Illustration/Devdutt Pattanaik
No conversation about Harappans and Aryans is now complete without discussing the Oxus civilisation. Cities of the Oxus civilisation, in what is now Turkmenistan, Uzbekistan, Tajikistan, traded with cities of the Harappan civilisation to their south, until Harappan cities ceased to exist by 1900 BCE. They also had close ties with pastoralists in the north, in what is now South Russia and Kazakhstan, who had successfully domesticated horses and harnessed them to chariots around 2000 BCE. These horse-domesticating Steppe herdsmen eventually moved south, lived in Oxus basin for a few generations, and eventually split into two groups, the Vedic Indians and the Avestan Iranians, collectively known as the Arya! But we know next to nothing about Oxus civilisation as it was discovered only in the 1970s by Russians and the papers were translated and published fully only in the past 20 years.
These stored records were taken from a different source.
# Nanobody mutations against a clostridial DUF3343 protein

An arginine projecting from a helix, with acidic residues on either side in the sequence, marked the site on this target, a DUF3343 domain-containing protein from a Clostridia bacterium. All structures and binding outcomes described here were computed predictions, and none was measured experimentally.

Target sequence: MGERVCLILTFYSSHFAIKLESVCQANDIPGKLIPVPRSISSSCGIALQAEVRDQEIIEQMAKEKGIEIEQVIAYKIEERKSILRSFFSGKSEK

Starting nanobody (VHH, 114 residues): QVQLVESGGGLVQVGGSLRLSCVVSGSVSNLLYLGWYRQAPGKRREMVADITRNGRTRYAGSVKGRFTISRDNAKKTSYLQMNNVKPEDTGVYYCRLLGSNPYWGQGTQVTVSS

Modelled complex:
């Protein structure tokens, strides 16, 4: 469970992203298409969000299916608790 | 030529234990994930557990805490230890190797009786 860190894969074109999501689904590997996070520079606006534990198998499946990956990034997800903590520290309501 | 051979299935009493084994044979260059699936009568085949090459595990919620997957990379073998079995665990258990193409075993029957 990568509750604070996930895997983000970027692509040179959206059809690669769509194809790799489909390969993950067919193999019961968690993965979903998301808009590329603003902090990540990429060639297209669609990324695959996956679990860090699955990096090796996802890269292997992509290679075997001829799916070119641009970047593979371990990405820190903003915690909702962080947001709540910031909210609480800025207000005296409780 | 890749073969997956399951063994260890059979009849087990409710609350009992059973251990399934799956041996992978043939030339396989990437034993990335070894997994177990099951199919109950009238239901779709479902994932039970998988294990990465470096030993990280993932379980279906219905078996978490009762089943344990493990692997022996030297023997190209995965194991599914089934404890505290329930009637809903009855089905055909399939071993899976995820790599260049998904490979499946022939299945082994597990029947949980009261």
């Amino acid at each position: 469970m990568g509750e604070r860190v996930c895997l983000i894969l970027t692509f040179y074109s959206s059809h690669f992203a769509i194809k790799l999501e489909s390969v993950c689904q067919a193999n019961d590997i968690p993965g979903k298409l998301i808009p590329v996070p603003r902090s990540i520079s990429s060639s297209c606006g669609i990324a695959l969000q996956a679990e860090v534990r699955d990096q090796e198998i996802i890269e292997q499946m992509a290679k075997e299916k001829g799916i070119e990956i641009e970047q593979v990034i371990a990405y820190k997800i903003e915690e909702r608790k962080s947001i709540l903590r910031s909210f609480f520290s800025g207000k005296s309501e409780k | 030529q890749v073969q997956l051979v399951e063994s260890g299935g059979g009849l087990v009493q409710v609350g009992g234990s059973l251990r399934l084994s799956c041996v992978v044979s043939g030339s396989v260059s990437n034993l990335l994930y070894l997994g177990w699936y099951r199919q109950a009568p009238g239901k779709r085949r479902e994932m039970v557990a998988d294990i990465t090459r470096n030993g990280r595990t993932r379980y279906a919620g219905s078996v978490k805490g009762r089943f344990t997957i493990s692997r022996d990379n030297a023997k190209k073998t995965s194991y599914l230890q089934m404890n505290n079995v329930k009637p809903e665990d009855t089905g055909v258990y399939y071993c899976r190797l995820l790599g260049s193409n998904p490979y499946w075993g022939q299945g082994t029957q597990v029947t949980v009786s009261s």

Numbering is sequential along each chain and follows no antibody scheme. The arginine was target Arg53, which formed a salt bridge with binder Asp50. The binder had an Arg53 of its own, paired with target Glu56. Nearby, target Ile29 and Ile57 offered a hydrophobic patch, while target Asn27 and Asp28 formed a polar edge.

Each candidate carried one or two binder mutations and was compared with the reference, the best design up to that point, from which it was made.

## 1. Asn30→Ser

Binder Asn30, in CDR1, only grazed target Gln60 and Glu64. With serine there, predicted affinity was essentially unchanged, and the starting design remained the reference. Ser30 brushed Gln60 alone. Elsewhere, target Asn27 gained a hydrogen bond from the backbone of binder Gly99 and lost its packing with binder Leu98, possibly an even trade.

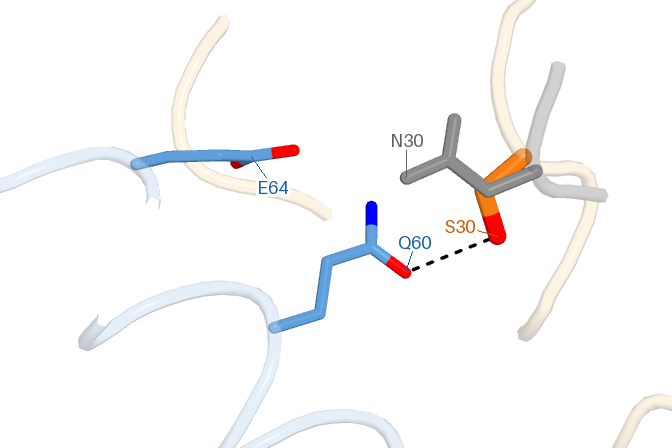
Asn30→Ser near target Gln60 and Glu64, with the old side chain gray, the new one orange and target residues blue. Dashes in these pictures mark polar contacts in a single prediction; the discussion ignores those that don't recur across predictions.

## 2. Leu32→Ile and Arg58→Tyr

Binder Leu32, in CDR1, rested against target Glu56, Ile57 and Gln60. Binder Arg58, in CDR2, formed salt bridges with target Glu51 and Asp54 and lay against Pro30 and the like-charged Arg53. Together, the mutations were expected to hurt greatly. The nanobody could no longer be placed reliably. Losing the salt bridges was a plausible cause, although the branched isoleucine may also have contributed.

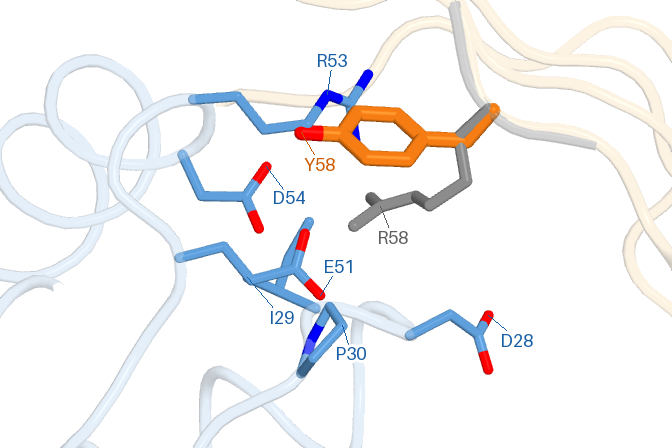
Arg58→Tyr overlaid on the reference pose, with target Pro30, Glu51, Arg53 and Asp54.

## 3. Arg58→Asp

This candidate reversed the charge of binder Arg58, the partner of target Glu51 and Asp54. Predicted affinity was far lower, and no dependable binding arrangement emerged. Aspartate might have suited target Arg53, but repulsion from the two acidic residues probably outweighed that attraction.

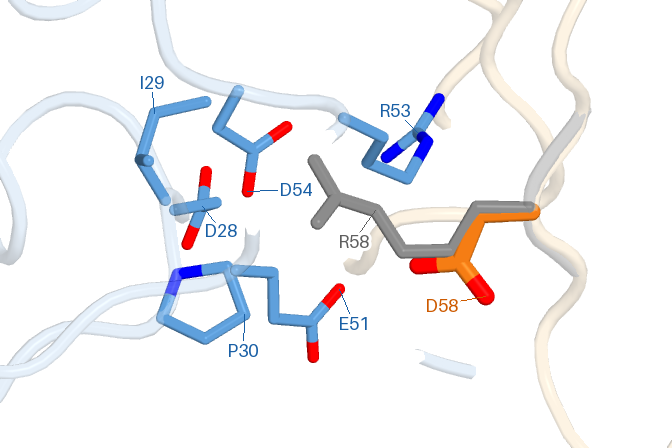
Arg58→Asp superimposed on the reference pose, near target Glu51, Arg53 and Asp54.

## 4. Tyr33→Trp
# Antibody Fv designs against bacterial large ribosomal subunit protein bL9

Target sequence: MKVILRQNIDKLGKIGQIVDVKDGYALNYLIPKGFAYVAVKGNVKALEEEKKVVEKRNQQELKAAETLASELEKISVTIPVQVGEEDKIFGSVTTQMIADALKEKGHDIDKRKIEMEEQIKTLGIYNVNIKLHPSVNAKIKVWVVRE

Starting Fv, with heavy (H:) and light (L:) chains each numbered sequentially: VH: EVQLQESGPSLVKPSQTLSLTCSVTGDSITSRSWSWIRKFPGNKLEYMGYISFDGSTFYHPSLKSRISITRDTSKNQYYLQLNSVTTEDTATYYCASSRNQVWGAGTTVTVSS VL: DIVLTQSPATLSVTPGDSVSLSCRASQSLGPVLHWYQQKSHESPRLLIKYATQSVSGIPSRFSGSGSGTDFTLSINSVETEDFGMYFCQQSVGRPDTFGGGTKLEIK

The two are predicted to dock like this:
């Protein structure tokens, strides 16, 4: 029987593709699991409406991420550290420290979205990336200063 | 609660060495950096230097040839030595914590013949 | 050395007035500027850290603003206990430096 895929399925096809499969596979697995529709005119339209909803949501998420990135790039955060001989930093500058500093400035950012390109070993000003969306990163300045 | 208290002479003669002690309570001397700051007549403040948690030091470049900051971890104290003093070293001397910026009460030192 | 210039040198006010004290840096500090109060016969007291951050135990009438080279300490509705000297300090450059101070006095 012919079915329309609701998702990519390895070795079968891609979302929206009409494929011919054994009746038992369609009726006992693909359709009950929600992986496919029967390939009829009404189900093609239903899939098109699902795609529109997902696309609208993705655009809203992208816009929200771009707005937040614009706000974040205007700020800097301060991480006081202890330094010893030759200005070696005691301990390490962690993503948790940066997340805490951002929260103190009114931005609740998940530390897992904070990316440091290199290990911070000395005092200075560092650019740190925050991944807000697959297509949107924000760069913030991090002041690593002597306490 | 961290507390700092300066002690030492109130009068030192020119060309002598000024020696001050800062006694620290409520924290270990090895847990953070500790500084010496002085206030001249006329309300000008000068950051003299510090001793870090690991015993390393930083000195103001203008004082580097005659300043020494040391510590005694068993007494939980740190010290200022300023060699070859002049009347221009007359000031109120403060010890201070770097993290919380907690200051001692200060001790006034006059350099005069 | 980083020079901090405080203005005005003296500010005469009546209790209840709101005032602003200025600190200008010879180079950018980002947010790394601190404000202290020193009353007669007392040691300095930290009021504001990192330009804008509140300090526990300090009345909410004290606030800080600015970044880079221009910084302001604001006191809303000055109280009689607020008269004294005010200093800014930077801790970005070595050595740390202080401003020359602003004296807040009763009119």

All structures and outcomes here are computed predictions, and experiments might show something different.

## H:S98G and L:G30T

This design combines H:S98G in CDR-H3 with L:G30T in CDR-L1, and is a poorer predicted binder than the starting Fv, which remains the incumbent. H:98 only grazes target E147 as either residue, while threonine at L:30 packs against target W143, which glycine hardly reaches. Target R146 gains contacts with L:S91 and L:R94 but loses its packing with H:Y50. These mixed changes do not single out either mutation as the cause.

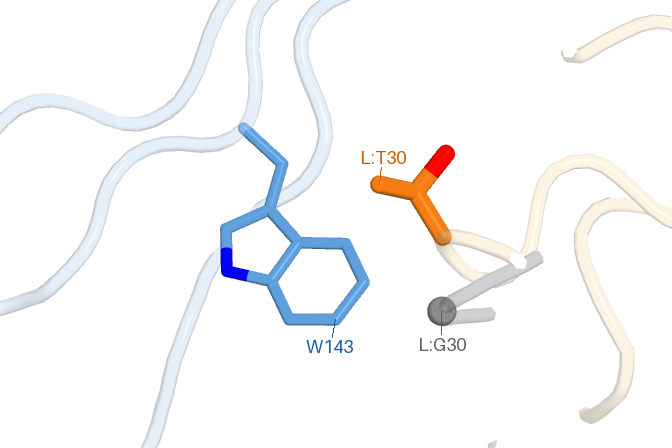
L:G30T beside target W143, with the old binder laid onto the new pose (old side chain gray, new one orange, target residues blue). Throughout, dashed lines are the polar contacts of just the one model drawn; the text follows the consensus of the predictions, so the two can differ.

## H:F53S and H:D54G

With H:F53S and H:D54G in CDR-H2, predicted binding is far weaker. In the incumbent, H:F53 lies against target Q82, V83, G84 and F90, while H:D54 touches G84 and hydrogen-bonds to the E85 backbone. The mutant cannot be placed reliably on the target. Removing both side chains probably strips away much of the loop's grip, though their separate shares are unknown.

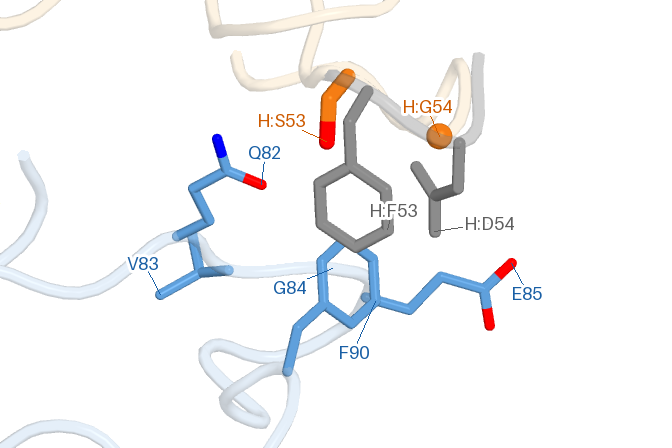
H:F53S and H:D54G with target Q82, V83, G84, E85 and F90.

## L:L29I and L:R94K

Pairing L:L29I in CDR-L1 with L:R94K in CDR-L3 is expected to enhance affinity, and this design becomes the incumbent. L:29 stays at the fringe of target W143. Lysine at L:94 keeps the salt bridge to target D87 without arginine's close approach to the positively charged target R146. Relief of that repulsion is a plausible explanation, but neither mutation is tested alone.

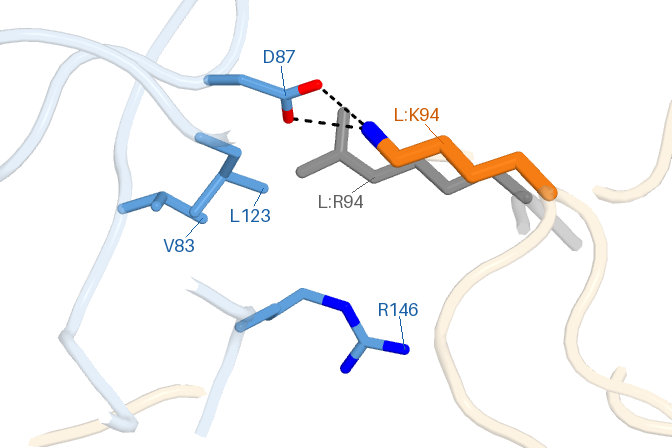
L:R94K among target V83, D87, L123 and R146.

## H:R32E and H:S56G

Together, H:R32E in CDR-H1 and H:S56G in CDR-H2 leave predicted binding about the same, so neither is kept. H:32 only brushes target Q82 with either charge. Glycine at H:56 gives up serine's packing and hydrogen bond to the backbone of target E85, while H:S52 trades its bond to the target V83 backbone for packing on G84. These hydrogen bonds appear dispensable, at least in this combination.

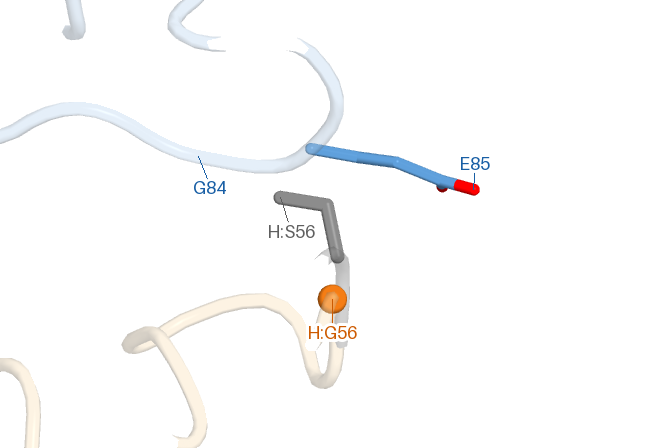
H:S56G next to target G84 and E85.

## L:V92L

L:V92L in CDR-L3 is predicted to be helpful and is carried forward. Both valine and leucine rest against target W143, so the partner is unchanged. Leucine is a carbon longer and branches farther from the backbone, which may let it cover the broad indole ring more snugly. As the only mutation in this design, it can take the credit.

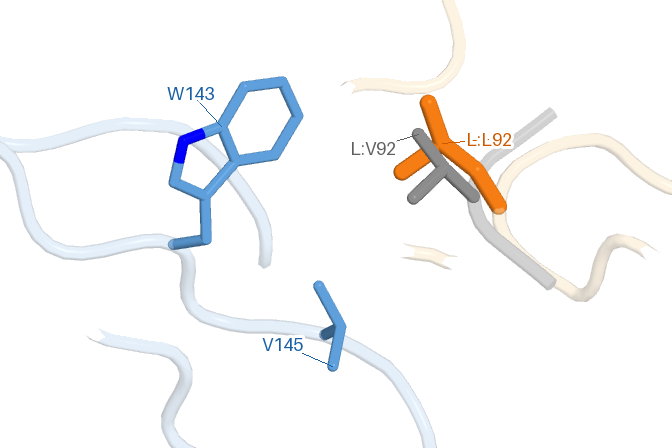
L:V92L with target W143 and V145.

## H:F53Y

Oxus civilization thrived around the Oxus river that drains into the Aral sea. It is known to archaeologists as BMAC or Bactria Margiana Archaeological Complex. It was critical to the Bronze Age Trading Network, because it was the primary source of tin, a metal that turned copper into bronze. Located on the western side of the Hindu Kush mountains, it thrived between 2200 BCE and 1700 BCE. In the first half of its civilisation, the Oxus cities traded with Harappan cities on the eastern side of Hindu Kush. Then, they traded with Eurasian Steppe horsemen who came to their cities via the Inner Asian Mountain Corridor. At Oxus, these horsemen learnt about Soma (Ephedra) that grew on mountains, about fire-rituals, words for bricks, seeds and agriculture, and thus, became the Arya, or noble people. This is why this civilisation is important to understanding Indian pre-history.